Only the lines from the one with "Changing L:Glu52 to" through the last line of the data below are to be duplicated, exactly and without pictures.

(Recorded data)
<<<<
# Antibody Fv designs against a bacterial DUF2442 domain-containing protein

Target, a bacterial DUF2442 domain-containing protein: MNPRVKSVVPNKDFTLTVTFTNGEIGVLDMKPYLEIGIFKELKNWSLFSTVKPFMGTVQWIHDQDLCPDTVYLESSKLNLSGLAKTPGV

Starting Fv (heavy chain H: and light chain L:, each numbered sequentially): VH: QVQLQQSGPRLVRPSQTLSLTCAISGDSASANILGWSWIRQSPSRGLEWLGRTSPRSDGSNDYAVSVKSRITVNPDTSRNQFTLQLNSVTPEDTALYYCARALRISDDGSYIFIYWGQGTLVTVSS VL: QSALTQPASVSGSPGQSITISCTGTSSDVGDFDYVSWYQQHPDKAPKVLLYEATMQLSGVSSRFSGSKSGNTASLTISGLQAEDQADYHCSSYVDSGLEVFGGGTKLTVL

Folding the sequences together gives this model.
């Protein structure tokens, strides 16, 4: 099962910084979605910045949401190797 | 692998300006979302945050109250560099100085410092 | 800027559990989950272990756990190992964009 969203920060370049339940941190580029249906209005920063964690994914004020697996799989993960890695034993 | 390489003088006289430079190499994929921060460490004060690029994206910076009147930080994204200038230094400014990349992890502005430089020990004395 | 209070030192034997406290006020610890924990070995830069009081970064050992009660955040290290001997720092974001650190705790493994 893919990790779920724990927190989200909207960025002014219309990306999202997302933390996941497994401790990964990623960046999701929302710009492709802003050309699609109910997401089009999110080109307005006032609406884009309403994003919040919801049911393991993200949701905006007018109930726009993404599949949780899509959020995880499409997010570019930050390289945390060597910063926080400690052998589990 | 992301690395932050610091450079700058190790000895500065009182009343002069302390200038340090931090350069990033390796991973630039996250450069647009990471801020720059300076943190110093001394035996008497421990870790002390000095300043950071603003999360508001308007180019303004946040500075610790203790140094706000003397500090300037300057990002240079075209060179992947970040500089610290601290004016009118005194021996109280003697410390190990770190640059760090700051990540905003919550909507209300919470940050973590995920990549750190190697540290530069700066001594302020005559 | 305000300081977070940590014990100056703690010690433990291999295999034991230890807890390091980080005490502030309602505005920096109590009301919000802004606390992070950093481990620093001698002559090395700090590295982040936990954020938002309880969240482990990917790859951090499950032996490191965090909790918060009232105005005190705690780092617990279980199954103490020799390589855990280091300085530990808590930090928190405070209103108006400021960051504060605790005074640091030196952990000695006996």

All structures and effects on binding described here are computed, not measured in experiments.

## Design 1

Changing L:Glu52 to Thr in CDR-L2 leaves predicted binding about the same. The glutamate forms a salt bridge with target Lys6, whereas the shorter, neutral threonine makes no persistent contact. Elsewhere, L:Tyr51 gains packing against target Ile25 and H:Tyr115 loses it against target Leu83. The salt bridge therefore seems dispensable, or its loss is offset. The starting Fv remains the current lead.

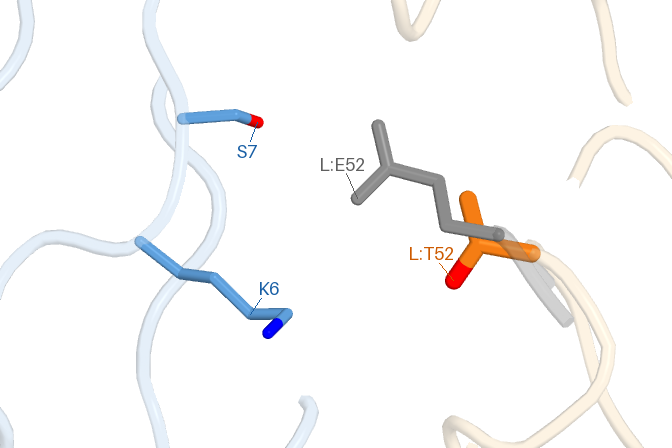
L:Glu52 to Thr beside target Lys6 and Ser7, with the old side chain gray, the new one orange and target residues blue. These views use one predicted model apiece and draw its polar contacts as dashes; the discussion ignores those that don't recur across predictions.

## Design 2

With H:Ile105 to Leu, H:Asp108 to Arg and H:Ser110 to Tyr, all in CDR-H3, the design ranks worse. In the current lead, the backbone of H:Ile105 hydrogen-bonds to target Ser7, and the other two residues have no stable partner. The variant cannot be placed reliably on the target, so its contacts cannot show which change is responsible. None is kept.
>>>>
TASK OUTPUT:
Changing L:Glu52 to Thr in CDR-L2 leaves predicted binding about the same. The glutamate forms a salt bridge with target Lys6, whereas the shorter, neutral threonine makes no persistent contact. Elsewhere, L:Tyr51 gains packing against target Ile25 and H:Tyr115 loses it against target Leu83. The salt bridge therefore seems dispensable, or its loss is offset. The starting Fv remains the current lead.

L:Glu52 to Thr beside target Lys6 and Ser7, with the old side chain gray, the new one orange and target residues blue. These views use one predicted model apiece and draw its polar contacts as dashes; the discussion ignores those that don't recur across predictions.

## Design 2

With H:Ile105 to Leu, H:Asp108 to Arg and H:Ser110 to Tyr, all in CDR-H3, the design ranks worse. In the current lead, the backbone of H:Ile105 hydrogen-bonds to target Ser7, and the other two residues have no stable partner. The variant cannot be placed reliably on the target, so its contacts cannot show which change is responsible. None is kept.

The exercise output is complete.